• PROBLEM REQUIREMENTS:
Return the lines of the listing below exactly as they appear, beginning at the one with "Engineer: How does I7S fare?" and stopping after the one with "Analyst: Binder V4"; do not include pictures.

• MATERIAL FOR THIS EXERCISE:

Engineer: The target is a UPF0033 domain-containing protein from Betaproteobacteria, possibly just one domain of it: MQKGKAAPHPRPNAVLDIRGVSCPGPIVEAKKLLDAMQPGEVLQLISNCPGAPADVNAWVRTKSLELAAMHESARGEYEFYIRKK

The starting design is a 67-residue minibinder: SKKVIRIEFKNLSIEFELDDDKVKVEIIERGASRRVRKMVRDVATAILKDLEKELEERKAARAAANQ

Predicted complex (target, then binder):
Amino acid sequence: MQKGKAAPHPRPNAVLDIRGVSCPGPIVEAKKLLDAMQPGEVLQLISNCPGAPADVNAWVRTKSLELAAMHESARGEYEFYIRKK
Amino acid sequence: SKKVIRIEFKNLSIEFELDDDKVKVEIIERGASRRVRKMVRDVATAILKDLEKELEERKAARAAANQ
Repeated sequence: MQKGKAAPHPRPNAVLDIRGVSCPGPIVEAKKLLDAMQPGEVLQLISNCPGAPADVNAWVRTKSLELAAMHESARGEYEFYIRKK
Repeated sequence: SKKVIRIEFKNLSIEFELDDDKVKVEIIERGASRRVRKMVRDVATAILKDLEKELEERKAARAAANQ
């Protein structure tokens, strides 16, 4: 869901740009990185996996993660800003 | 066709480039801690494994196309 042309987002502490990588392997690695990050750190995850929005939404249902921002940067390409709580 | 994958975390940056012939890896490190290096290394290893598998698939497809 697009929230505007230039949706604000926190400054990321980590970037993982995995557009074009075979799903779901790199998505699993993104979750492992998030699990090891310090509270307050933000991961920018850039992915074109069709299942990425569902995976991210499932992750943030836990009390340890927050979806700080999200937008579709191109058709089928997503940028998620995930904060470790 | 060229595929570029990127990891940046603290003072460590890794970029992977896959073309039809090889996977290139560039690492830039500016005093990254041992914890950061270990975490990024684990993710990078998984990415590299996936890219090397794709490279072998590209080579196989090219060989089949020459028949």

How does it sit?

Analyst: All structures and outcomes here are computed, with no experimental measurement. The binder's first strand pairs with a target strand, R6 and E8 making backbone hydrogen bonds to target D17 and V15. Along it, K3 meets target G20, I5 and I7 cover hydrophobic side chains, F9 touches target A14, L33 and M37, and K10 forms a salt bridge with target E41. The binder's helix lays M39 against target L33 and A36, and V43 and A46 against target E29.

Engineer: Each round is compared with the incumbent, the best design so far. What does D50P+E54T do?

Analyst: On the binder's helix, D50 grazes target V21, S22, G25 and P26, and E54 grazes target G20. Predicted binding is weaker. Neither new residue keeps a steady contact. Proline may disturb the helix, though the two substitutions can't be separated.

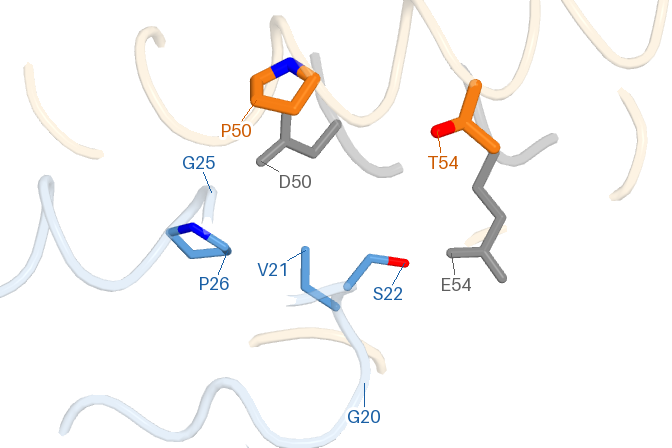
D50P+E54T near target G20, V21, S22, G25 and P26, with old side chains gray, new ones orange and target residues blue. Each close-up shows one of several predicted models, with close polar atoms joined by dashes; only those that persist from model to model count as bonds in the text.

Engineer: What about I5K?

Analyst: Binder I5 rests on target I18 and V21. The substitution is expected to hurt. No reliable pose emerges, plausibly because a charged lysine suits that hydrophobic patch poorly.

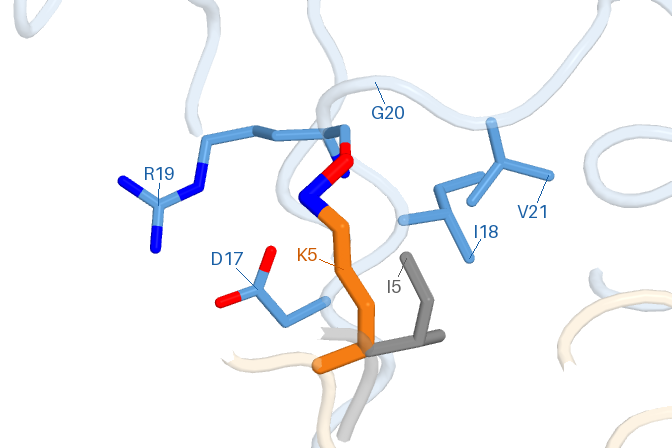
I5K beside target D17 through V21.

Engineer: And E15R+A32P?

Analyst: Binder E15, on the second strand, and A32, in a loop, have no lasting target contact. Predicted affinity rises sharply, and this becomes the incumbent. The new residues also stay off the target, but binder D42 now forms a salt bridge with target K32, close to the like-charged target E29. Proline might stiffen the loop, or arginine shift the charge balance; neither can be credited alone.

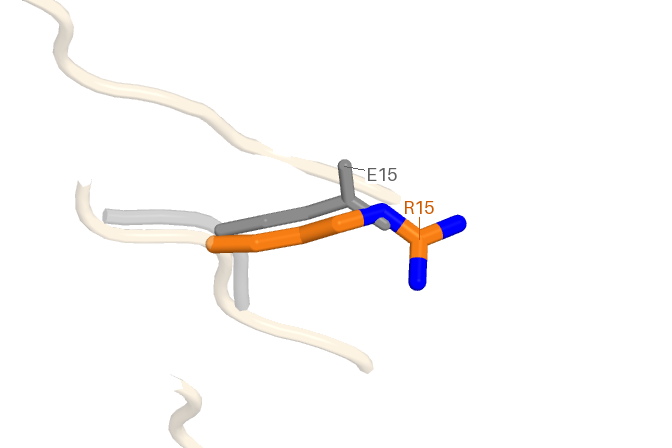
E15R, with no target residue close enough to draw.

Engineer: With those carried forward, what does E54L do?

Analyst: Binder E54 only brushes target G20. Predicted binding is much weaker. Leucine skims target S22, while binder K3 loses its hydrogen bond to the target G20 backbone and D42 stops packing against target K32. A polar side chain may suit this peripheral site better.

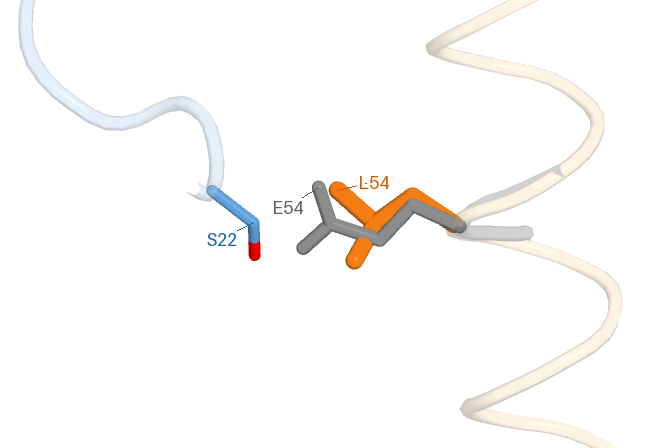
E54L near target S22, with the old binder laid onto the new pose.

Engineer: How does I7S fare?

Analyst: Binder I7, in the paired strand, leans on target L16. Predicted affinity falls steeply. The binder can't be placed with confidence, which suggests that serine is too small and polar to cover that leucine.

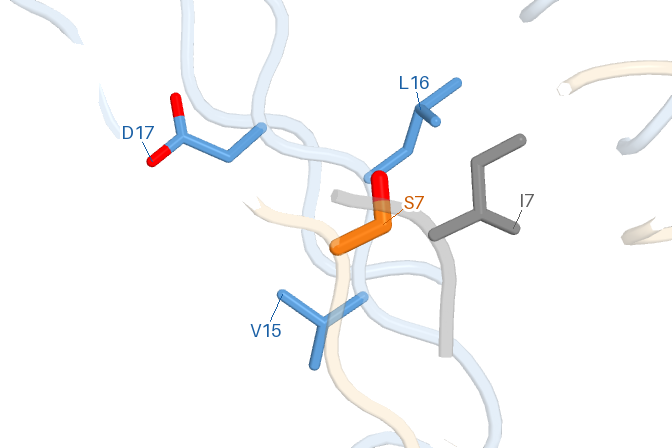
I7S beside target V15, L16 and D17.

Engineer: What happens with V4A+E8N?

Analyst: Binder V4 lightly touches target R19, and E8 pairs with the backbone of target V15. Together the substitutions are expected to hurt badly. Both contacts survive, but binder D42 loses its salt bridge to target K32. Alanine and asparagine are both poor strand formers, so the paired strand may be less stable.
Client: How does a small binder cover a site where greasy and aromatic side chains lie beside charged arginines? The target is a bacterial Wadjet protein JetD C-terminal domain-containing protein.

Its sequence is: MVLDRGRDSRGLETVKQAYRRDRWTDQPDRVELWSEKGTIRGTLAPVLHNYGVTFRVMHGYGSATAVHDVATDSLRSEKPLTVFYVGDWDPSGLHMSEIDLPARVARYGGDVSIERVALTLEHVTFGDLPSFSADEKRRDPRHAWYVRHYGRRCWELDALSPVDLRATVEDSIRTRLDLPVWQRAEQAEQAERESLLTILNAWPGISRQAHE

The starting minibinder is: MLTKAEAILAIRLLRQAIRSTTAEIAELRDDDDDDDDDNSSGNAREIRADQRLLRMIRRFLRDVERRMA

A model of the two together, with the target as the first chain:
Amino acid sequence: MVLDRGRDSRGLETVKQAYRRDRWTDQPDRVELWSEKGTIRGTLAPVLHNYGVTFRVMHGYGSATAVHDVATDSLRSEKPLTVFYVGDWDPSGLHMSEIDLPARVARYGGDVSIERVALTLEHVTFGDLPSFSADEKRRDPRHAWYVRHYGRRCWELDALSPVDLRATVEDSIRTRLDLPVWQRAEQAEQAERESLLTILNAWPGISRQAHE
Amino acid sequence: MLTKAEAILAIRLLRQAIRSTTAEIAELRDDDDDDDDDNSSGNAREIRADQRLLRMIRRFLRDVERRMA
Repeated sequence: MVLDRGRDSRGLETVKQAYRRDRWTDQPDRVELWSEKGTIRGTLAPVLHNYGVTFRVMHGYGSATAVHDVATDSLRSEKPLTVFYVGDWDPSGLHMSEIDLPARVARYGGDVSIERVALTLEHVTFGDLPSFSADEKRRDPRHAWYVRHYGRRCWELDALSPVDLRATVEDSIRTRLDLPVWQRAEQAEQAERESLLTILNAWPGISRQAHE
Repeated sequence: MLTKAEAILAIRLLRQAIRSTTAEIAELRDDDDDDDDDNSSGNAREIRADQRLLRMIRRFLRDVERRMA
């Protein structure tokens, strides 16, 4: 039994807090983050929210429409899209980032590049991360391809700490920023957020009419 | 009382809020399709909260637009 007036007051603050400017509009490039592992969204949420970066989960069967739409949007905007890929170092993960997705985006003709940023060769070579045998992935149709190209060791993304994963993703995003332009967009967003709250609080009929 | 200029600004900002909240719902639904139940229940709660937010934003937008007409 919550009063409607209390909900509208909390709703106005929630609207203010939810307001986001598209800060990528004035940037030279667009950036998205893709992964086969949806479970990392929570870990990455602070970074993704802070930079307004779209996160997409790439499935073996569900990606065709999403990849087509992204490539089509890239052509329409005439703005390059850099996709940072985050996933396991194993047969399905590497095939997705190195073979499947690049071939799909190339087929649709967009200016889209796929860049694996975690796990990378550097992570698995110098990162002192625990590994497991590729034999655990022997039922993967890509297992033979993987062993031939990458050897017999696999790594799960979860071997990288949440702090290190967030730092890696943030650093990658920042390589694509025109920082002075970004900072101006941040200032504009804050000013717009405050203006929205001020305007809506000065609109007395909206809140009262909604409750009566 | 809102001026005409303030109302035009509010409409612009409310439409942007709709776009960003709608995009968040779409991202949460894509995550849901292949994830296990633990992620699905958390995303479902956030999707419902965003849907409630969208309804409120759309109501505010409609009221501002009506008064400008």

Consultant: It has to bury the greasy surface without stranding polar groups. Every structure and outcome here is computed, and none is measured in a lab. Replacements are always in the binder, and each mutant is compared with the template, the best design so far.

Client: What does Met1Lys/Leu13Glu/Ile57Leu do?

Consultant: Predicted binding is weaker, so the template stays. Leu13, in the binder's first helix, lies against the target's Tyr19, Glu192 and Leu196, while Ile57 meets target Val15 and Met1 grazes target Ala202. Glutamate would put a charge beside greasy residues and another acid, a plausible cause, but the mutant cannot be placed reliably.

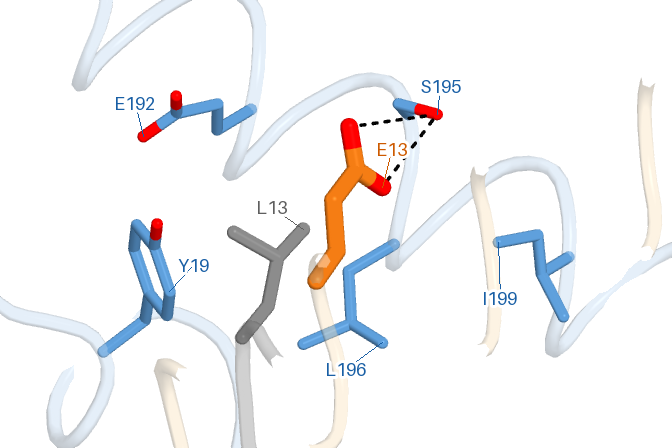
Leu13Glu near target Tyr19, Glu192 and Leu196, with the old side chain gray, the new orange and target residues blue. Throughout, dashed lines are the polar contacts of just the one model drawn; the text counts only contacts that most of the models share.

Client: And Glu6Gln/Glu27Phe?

• OUTPUT FOR THIS EXERCISE:
Engineer: How does I7S fare?

Analyst: Binder I7, in the paired strand, leans on target L16. Predicted affinity falls steeply. The binder can't be placed with confidence, which suggests that serine is too small and polar to cover that leucine.

I7S beside target V15, L16 and D17.

Engineer: What happens with V4A+E8N?

Analyst: Binder V4 lightly touches target R19, and E8 pairs with the backbone of target V15. Together the substitutions are expected to hurt badly. Both contacts survive, but binder D42 loses its salt bridge to target K32. Alanine and asparagine are both poor strand formers, so the paired strand may be less stable.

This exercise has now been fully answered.